Above is Center Street in Clarksville, looking north, soon after the turn of the century. The photographer has his back to the old covered bridge that spanned the south fork of the creek. The road to the left is Sugar Alley, now the Marianna road. The large lush maple trees line both sides of the dirt street. In the distance can be seen the iron bridge that crosses the north fork. This is my most favorite image of all I have collected. It looks exactly like what one would picture of small town America. Long time residents often described the effect of the trees in summer as " like walking through a tunnel." This is an old undated real photo post card that I purchased about 25 years ago and is a very rare view . This picture is on the cover of Randi Ross Marodi's book The History Of Clarksville Pennsylvania.

This 1930's view shows, in the middle ground, the covered bridge over the south fork. This wooden bridge lasted until it was replaced by the present bridge in 1943. While the covered bridge was being dismantled, it caught fire and burned causing much consternation in town.
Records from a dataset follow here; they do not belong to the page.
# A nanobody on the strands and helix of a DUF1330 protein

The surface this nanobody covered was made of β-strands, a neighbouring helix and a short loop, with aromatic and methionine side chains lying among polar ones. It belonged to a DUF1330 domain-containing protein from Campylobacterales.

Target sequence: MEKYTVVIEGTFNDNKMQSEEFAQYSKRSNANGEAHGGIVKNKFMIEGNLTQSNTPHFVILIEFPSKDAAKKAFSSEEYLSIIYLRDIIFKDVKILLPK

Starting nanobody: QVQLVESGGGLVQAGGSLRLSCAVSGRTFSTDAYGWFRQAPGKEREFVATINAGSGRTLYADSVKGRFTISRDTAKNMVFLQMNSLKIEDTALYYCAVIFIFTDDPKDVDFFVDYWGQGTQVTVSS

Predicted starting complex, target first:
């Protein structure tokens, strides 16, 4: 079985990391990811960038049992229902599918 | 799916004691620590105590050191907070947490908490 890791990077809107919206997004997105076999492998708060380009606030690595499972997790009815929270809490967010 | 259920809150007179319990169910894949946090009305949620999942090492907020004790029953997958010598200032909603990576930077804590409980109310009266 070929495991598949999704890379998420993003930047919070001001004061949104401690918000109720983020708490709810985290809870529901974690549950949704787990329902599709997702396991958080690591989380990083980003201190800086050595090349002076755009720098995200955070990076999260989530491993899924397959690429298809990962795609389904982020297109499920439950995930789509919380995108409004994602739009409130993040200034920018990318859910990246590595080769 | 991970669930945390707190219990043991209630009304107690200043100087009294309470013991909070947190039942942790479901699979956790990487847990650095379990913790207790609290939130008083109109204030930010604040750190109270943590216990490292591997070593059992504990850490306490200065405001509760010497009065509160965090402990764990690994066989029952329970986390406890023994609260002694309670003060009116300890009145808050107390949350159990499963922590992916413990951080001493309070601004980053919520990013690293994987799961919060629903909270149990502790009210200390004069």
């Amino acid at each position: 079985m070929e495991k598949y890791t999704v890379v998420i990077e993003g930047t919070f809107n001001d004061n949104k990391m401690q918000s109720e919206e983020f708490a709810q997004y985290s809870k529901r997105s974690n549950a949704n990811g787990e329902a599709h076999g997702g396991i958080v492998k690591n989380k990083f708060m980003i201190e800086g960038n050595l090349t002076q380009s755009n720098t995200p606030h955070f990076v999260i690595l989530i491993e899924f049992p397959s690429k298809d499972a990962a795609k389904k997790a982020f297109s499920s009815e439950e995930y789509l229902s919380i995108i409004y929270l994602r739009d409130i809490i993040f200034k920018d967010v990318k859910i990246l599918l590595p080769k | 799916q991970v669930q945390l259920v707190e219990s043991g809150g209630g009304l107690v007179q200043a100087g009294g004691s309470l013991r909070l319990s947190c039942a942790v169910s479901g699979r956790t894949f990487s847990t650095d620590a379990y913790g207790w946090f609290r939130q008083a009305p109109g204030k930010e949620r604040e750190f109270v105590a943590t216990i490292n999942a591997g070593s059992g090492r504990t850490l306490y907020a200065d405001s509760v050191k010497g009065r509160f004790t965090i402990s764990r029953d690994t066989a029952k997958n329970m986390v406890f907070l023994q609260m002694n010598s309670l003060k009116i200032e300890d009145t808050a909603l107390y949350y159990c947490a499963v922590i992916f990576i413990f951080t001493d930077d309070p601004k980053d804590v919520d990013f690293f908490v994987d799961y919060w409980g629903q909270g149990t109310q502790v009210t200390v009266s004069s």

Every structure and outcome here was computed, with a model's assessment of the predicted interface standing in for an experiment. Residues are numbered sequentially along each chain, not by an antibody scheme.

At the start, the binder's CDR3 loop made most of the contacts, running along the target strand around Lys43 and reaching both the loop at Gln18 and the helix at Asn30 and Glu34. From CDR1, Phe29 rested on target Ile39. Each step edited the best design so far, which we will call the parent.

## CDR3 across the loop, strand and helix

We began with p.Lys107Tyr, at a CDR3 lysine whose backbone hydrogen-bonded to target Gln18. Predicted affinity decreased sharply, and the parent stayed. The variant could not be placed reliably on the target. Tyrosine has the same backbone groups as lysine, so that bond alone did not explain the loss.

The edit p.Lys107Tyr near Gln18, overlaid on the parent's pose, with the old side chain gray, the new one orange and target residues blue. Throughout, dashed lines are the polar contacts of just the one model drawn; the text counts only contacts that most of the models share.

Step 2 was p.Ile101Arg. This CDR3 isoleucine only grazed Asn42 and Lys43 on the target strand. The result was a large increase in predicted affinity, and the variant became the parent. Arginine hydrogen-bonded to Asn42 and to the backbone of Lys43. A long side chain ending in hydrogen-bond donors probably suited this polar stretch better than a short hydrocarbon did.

According to newspaper clippings saved by longtime resident Stanley Fowler the earlier covered bridge at the same location was destroyed by high water and ice in the severe winter of 1918. The good Mr. Fowler's efforts at preserving photos and information have added much to our knowledge of Clarksville's past and his gift to us deserves notice, not to mention his many years of service to the community. Below is one of Mr.Fowler's pictures, an early image of the older south fork covered bridge, looking south from the square. This image likely dates to soon after the turn of the century and is certainly the bridge that was carried away in the 1918 flood .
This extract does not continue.